Summary
This case report describes the clinical management of necrotizing soft tissue infection (NSTI) of the bilateral forearms in a patient with a history of intravenous heroin use. Following surgical debridement, a multi-component dressing regimen (hypochlorous acid cleansing, carboxymethylcellulose fibre with 1.2% ionic silver, and hydrocellular foam) was applied to promote moist wound healing. The dressing protocol appeared to accelerate granulation tissue formation and pain control, enabling skin grafting at 10 days post-debridement with complete graft uptake, though follow-up was limited by early discharge against medical advice.
UK applicability
The findings relate to specialist wound management practices applicable across UK healthcare settings, though this is a single case report with limited generalisability.
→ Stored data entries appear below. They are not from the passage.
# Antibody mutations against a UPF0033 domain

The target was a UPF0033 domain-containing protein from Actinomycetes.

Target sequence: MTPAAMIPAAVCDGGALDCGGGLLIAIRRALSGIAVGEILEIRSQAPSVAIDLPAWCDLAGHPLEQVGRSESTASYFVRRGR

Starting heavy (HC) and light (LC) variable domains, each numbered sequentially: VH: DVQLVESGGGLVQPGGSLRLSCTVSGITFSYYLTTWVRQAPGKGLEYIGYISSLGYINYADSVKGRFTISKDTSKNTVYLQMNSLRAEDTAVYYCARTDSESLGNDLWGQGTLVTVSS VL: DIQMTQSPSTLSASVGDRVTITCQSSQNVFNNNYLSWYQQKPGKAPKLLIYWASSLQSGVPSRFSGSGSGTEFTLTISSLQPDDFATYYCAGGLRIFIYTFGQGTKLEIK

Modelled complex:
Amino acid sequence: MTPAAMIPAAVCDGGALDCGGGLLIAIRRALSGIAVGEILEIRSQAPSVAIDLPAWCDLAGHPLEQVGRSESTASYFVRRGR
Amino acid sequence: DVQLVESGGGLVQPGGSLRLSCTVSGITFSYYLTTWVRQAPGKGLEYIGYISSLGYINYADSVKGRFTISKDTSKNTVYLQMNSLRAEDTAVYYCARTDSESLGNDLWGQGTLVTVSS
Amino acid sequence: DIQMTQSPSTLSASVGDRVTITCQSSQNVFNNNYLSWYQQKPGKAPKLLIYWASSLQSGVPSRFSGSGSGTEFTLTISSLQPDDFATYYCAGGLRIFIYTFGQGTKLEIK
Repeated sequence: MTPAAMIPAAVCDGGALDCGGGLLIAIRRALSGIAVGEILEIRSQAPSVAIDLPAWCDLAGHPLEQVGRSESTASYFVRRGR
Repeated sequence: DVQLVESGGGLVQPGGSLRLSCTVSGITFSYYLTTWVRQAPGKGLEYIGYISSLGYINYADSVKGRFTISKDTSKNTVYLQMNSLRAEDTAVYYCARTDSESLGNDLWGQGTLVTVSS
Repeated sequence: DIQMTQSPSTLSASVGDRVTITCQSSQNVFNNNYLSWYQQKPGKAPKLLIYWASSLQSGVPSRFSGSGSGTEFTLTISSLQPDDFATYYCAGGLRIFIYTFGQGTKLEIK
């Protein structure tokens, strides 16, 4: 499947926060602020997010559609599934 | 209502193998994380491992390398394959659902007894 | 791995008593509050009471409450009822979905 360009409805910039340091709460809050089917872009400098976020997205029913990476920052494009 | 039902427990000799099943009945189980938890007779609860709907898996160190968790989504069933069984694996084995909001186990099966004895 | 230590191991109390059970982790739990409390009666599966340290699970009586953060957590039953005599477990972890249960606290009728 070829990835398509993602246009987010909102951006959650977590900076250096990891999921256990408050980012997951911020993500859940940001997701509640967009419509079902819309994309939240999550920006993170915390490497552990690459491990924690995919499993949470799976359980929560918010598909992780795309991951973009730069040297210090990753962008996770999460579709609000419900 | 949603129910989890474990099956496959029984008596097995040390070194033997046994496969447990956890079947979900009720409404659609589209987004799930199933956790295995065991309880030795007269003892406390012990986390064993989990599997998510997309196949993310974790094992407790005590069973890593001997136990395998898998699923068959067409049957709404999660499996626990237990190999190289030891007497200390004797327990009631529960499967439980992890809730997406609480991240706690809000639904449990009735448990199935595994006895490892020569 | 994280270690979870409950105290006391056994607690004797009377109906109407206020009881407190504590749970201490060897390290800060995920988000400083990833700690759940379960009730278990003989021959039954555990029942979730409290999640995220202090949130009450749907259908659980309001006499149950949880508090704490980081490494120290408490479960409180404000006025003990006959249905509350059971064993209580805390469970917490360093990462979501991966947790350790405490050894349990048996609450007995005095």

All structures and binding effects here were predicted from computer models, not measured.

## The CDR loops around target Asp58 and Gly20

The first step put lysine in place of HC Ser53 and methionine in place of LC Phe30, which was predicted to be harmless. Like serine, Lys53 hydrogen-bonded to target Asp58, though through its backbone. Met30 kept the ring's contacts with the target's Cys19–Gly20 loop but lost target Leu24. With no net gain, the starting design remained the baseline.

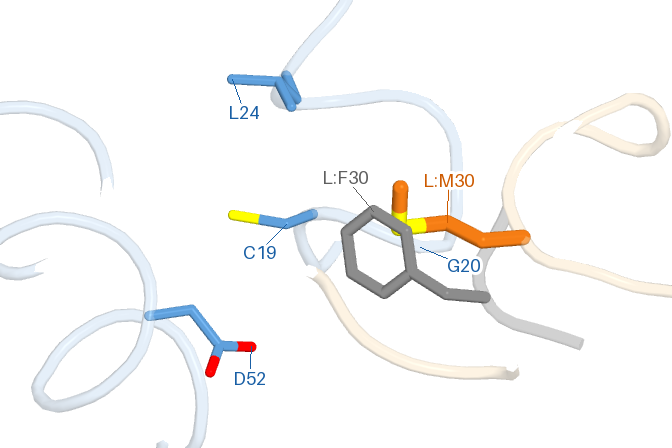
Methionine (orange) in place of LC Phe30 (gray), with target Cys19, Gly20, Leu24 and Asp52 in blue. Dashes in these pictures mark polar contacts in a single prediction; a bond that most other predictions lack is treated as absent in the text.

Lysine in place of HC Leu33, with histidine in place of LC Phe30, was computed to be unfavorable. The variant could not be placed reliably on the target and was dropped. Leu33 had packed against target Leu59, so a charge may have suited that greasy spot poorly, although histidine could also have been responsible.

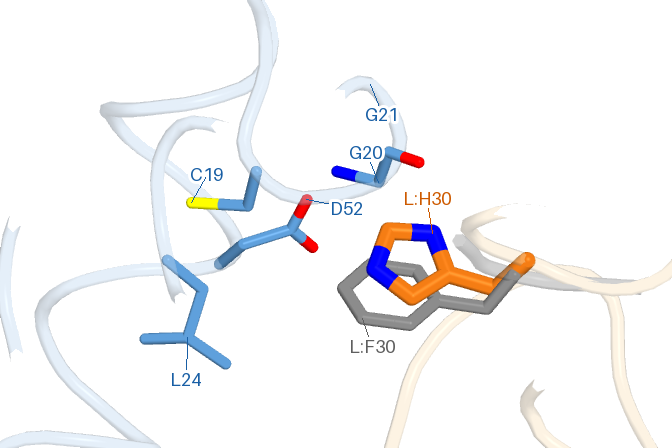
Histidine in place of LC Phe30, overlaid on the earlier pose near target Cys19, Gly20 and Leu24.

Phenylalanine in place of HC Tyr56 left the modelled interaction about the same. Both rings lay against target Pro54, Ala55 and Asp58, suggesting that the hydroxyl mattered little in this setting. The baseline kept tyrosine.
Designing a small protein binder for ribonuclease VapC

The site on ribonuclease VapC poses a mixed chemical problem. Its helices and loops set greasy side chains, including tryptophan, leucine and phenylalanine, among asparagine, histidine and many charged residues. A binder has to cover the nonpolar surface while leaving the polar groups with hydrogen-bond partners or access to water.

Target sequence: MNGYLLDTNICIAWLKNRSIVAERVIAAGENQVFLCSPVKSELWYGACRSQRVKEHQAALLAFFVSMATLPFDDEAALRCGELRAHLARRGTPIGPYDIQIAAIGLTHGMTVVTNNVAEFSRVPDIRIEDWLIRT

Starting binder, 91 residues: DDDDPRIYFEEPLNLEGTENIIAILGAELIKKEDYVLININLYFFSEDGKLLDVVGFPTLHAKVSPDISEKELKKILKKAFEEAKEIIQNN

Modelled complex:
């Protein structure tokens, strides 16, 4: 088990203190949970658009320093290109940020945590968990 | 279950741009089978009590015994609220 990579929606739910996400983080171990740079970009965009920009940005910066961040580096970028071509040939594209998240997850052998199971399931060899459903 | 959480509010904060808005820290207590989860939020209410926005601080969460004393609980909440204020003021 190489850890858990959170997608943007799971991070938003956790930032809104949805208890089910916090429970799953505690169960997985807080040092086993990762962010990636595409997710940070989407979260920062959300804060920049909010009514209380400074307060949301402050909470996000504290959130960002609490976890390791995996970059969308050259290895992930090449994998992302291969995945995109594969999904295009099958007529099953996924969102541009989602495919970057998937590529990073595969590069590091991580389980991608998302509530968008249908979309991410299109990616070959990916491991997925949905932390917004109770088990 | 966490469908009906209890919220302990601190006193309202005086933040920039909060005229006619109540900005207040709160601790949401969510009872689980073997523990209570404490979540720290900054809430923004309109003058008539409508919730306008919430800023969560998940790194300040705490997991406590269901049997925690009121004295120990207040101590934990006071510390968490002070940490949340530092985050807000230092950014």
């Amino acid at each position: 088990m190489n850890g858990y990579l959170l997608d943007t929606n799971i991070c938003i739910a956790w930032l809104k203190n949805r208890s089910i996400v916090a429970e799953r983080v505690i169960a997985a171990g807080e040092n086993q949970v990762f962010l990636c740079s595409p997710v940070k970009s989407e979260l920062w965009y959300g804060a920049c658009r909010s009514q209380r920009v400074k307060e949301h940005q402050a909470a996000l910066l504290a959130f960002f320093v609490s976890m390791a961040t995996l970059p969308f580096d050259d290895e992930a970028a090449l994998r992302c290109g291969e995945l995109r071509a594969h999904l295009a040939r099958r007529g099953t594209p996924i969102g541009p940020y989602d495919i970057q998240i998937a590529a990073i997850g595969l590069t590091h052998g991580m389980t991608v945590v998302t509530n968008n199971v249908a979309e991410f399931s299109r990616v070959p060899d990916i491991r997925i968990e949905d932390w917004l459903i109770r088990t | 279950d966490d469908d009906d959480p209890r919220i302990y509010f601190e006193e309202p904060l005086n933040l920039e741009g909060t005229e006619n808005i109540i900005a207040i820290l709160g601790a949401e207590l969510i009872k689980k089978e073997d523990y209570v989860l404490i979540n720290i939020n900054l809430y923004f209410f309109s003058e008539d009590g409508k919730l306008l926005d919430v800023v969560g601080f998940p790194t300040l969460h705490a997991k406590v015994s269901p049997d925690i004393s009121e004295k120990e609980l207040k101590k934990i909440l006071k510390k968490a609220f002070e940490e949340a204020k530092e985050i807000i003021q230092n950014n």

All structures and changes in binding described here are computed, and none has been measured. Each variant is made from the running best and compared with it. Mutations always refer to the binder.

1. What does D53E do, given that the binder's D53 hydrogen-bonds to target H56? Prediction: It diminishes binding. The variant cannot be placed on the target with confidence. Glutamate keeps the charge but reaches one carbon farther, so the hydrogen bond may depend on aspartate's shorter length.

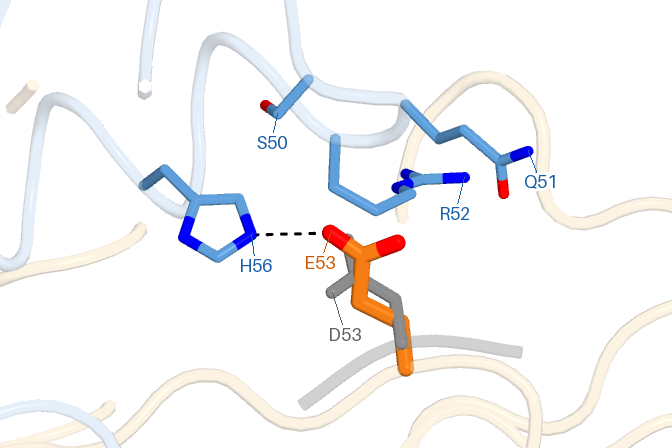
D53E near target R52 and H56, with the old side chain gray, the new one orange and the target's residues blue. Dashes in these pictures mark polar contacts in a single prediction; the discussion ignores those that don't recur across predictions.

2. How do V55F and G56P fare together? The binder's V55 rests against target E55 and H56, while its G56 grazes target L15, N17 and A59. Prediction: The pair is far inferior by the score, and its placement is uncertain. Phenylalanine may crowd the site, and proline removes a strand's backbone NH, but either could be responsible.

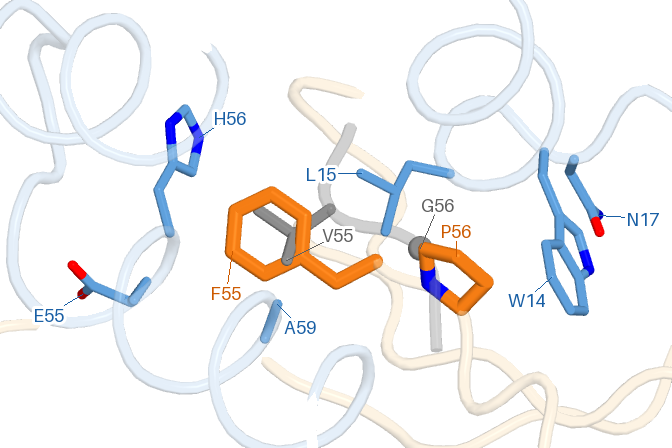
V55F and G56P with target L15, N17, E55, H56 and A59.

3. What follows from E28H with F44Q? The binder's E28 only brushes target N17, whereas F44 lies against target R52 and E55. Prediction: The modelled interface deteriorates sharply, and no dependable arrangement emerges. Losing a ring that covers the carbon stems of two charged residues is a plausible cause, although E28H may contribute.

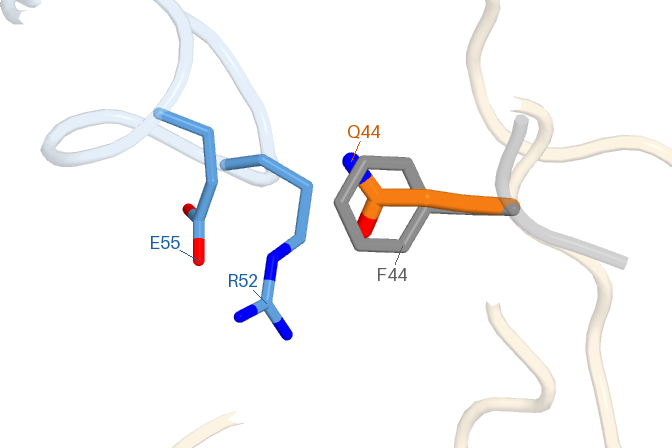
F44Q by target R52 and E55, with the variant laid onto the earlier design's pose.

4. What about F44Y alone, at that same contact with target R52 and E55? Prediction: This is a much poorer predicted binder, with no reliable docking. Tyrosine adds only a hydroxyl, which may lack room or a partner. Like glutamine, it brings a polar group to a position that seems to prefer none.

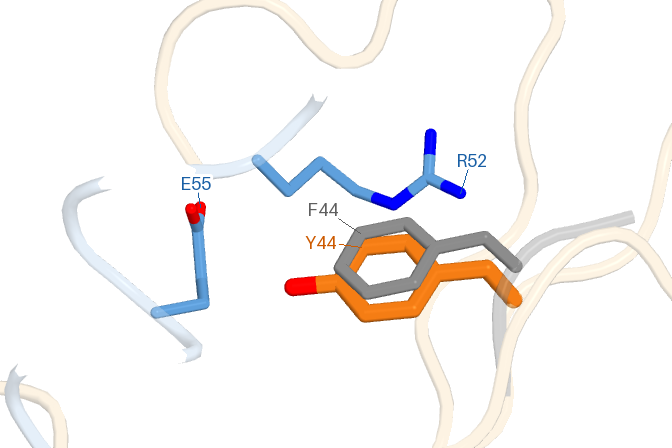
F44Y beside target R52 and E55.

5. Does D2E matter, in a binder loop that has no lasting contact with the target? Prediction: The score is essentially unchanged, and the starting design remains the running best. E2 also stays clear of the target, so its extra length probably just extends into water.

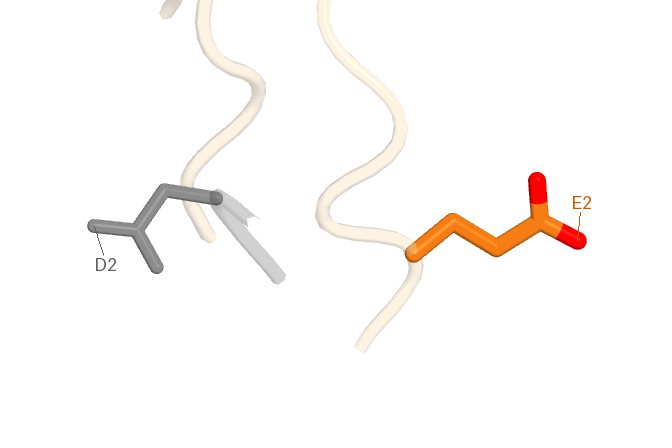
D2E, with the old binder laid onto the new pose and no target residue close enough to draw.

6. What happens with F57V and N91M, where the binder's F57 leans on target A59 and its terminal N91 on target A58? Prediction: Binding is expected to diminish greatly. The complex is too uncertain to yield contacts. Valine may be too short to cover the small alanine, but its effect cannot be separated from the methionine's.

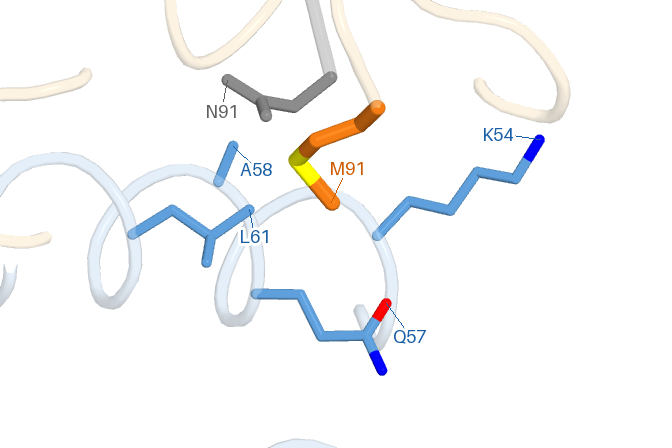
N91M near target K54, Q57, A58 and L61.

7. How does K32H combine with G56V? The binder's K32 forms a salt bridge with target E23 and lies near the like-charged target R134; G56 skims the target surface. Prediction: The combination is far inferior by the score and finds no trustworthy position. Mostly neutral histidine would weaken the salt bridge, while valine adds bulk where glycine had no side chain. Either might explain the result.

The approach may be relevant to UK wound care pathways for NSTI management in vulnerable populations including those with substance use disorders.
Key measures
Days to granulation tissue formation; days to skin graft; graft uptake percentage; pain tolerance during dressing changes; wound healing progression
Outcomes reported
The study reported time to healthy granulation tissue formation (6 days post-debridement), time to skin grafting (10 days post-debridement), skin graft uptake rate (100% on day 8 post-graft), and pain tolerance during dressing changes. Clinical outcomes were measured in a single patient with bilateral upper extremity necrotizing soft tissue infection.